** Your assignment **
Begin with the line below holding "Framework residue L:Lys49" and go on through the line holding "H:Lys56 contacted target", duplicating each line exactly and leaving out pictures.

+++ Source data

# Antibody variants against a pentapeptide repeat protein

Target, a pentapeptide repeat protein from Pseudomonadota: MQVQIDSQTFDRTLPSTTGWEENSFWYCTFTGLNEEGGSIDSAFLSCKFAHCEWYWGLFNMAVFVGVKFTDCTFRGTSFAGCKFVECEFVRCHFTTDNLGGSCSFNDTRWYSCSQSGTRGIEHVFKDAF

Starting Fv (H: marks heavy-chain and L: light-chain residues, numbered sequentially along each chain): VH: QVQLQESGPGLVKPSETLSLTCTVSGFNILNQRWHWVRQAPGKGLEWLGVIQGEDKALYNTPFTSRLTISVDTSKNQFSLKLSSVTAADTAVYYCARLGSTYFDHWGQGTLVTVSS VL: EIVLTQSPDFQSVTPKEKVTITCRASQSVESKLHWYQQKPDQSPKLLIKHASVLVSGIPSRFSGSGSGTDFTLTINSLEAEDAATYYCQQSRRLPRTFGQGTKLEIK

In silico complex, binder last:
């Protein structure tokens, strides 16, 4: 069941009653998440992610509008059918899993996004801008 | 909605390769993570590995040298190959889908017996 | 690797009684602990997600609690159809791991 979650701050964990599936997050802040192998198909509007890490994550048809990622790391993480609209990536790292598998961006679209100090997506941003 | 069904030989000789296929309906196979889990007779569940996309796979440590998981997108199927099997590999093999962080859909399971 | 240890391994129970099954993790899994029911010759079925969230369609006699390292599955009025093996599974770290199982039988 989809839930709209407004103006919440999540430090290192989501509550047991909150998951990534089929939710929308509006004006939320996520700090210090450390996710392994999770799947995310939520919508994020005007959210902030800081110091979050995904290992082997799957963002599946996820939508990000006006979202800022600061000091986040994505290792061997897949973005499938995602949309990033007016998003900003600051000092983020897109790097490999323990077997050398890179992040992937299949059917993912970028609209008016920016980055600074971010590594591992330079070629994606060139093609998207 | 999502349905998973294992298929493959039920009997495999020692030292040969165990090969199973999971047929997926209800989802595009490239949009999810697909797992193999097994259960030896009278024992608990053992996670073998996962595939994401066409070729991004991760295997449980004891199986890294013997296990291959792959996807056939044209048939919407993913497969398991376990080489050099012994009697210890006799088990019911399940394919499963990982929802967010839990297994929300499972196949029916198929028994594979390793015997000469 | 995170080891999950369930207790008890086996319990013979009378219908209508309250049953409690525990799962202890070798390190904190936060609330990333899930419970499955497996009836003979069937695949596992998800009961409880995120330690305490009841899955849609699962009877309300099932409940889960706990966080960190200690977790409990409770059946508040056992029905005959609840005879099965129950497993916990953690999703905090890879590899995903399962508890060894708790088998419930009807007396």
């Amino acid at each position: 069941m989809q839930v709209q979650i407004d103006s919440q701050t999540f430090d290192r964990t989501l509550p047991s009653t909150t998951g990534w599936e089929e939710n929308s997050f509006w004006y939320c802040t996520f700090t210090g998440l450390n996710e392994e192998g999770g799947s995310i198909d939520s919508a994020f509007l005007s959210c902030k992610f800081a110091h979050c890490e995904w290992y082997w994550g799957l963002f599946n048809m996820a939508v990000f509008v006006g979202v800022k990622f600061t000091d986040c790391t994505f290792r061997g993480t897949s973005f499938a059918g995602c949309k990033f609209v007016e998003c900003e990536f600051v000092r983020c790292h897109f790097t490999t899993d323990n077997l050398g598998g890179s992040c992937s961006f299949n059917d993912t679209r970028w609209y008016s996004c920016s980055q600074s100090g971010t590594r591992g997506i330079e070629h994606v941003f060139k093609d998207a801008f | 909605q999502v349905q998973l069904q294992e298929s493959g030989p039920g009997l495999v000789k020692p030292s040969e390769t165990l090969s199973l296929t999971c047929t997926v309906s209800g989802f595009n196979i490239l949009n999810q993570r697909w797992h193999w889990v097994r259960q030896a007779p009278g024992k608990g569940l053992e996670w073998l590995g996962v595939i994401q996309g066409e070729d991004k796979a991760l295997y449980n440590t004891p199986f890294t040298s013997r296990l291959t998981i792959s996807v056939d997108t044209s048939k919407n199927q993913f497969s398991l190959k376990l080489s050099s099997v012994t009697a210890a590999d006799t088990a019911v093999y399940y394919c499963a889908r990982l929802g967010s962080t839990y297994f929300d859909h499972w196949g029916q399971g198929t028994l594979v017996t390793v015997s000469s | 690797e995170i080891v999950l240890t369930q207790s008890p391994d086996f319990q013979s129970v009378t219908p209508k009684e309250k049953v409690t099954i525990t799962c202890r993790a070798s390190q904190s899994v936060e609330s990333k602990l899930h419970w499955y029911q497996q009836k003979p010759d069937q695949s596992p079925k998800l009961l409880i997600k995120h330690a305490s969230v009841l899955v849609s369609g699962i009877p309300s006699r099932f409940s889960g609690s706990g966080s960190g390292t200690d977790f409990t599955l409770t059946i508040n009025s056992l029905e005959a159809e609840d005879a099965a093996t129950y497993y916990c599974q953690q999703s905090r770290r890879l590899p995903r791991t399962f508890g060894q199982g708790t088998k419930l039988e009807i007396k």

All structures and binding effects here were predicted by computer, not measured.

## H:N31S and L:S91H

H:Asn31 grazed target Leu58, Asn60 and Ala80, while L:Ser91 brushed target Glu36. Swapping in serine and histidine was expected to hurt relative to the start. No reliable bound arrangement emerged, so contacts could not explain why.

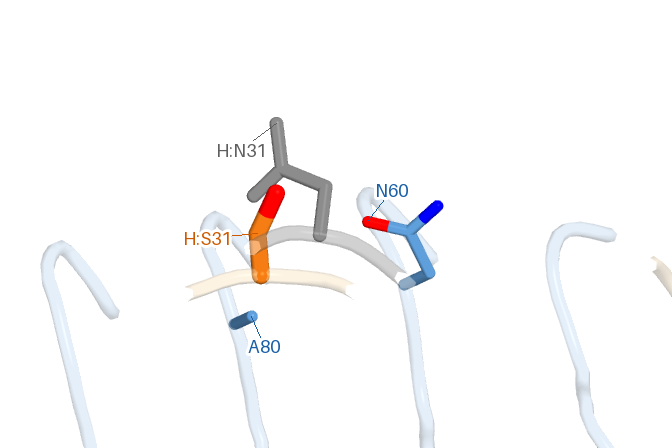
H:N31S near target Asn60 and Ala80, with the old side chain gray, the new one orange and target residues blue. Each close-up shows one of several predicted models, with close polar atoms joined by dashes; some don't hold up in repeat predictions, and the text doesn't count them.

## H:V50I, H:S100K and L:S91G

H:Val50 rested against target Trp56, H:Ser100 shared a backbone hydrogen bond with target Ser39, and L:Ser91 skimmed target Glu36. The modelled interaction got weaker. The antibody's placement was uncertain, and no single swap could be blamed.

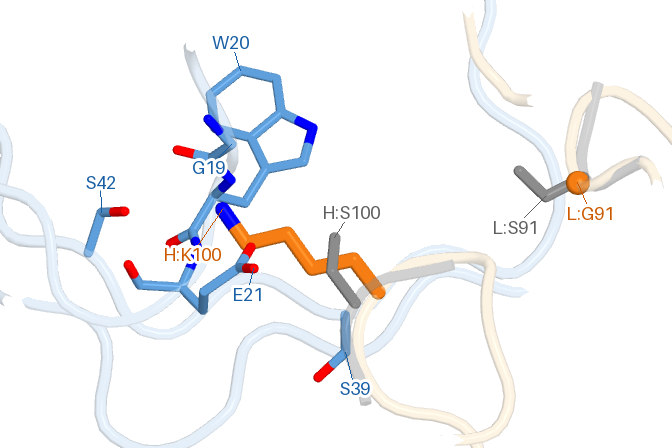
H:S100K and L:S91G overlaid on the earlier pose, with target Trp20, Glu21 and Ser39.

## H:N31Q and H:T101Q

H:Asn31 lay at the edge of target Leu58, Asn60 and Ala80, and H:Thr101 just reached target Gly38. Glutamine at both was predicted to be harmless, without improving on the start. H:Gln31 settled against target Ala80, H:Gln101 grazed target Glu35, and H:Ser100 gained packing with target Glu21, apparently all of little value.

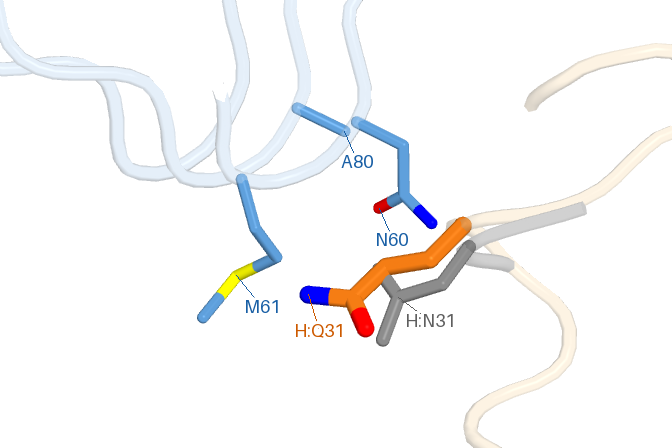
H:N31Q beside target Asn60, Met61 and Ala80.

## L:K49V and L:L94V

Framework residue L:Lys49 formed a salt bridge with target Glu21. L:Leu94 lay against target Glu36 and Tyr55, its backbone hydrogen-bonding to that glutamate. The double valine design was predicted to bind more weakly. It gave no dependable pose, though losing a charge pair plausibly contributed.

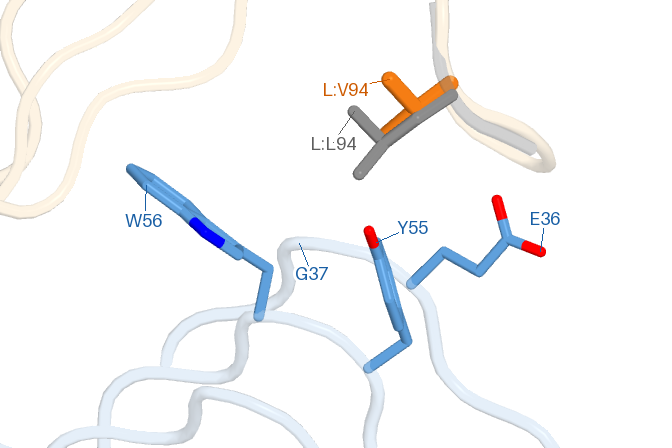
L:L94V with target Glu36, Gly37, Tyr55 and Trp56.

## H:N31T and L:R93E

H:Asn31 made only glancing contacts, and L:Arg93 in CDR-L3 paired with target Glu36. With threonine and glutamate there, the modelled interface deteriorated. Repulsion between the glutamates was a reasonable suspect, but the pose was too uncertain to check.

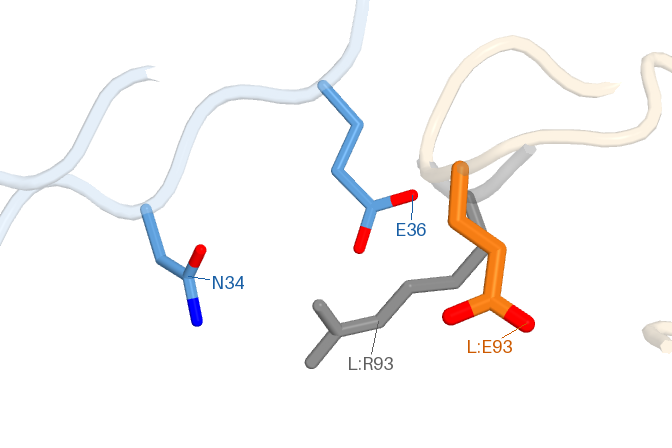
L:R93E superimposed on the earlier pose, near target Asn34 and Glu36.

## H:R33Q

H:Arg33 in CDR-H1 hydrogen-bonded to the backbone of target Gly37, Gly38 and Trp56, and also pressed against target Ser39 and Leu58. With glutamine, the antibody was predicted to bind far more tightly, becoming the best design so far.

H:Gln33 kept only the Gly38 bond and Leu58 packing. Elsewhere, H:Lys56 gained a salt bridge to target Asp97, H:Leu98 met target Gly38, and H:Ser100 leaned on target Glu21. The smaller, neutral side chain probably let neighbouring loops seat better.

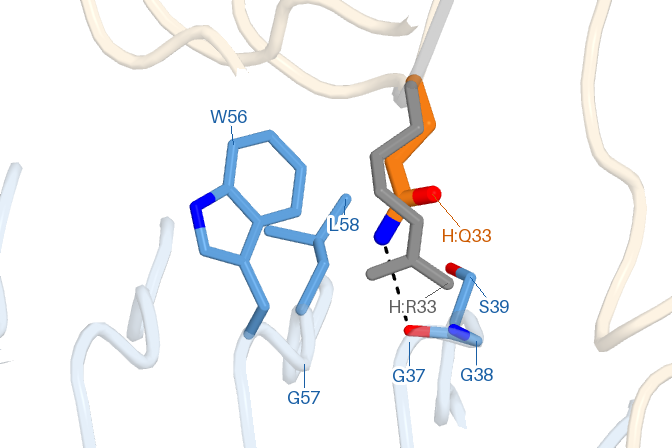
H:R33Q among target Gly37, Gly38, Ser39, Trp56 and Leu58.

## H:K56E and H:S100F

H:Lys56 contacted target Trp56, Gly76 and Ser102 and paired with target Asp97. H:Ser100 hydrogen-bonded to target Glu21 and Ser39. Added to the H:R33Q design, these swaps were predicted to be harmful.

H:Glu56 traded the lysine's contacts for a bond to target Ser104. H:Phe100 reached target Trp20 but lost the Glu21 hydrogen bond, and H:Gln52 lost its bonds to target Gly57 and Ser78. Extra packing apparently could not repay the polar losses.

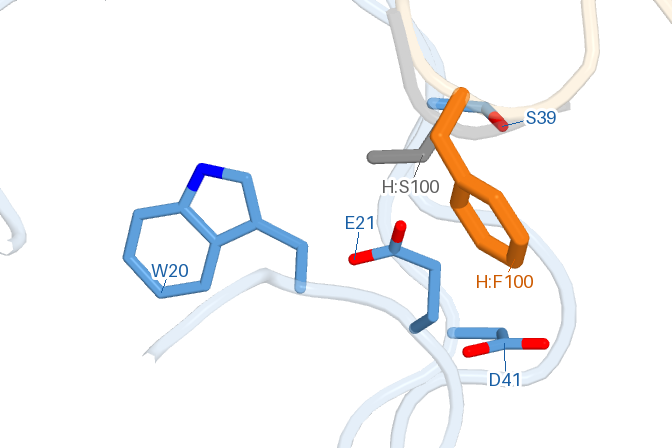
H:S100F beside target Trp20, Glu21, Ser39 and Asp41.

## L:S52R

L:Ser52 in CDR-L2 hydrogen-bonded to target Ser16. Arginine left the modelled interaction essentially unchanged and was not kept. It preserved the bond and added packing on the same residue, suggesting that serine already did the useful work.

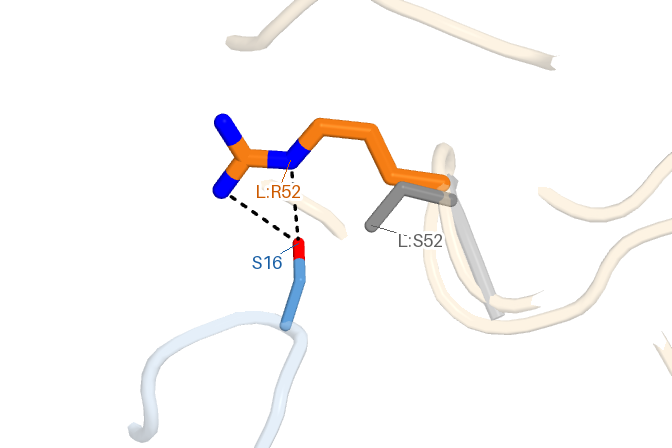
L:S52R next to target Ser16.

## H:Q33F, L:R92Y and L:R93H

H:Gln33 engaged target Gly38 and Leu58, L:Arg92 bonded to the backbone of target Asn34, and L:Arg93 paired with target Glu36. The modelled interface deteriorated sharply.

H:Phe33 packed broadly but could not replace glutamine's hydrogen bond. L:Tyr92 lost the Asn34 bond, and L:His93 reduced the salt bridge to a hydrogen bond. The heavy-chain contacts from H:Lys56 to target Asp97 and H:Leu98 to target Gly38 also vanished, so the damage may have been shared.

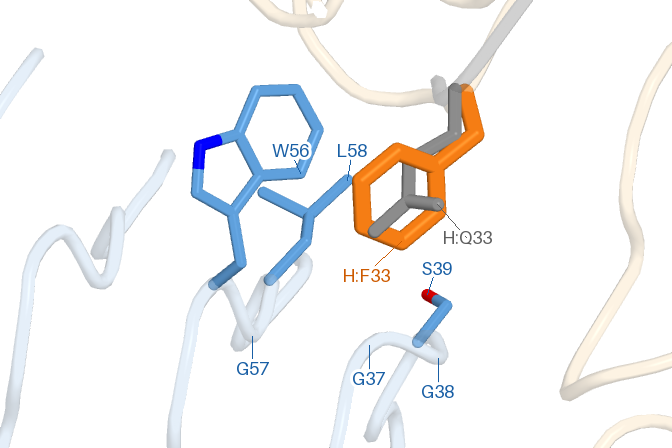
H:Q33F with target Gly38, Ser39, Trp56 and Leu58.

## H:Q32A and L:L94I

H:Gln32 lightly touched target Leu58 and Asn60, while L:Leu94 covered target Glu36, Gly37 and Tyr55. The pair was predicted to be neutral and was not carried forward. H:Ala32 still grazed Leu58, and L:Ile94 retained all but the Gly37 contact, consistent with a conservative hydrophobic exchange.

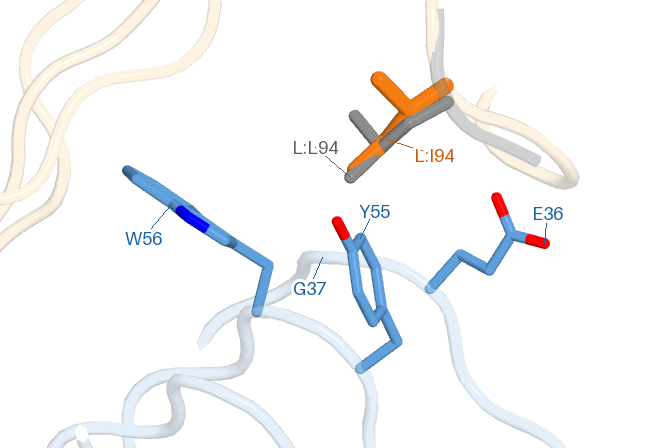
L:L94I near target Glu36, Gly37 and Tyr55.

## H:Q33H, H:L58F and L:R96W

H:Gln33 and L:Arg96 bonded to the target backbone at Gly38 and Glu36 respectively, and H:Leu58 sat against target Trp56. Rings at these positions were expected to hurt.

++++++

** Exercise output **
Framework residue L:Lys49 formed a salt bridge with target Glu21. L:Leu94 lay against target Glu36 and Tyr55, its backbone hydrogen-bonding to that glutamate. The double valine design was predicted to bind more weakly. It gave no dependable pose, though losing a charge pair plausibly contributed.

L:L94V with target Glu36, Gly37, Tyr55 and Trp56.

## H:N31T and L:R93E

H:Asn31 made only glancing contacts, and L:Arg93 in CDR-L3 paired with target Glu36. With threonine and glutamate there, the modelled interface deteriorated. Repulsion between the glutamates was a reasonable suspect, but the pose was too uncertain to check.

L:R93E superimposed on the earlier pose, near target Asn34 and Glu36.

## H:R33Q

H:Arg33 in CDR-H1 hydrogen-bonded to the backbone of target Gly37, Gly38 and Trp56, and also pressed against target Ser39 and Leu58. With glutamine, the antibody was predicted to bind far more tightly, becoming the best design so far.

H:Gln33 kept only the Gly38 bond and Leu58 packing. Elsewhere, H:Lys56 gained a salt bridge to target Asp97, H:Leu98 met target Gly38, and H:Ser100 leaned on target Glu21. The smaller, neutral side chain probably let neighbouring loops seat better.

H:R33Q among target Gly37, Gly38, Ser39, Trp56 and Leu58.

## H:K56E and H:S100F

H:Lys56 contacted target Trp56, Gly76 and Ser102 and paired with target Asp97. H:Ser100 hydrogen-bonded to target Glu21 and Ser39. Added to the H:R33Q design, these swaps were predicted to be harmful.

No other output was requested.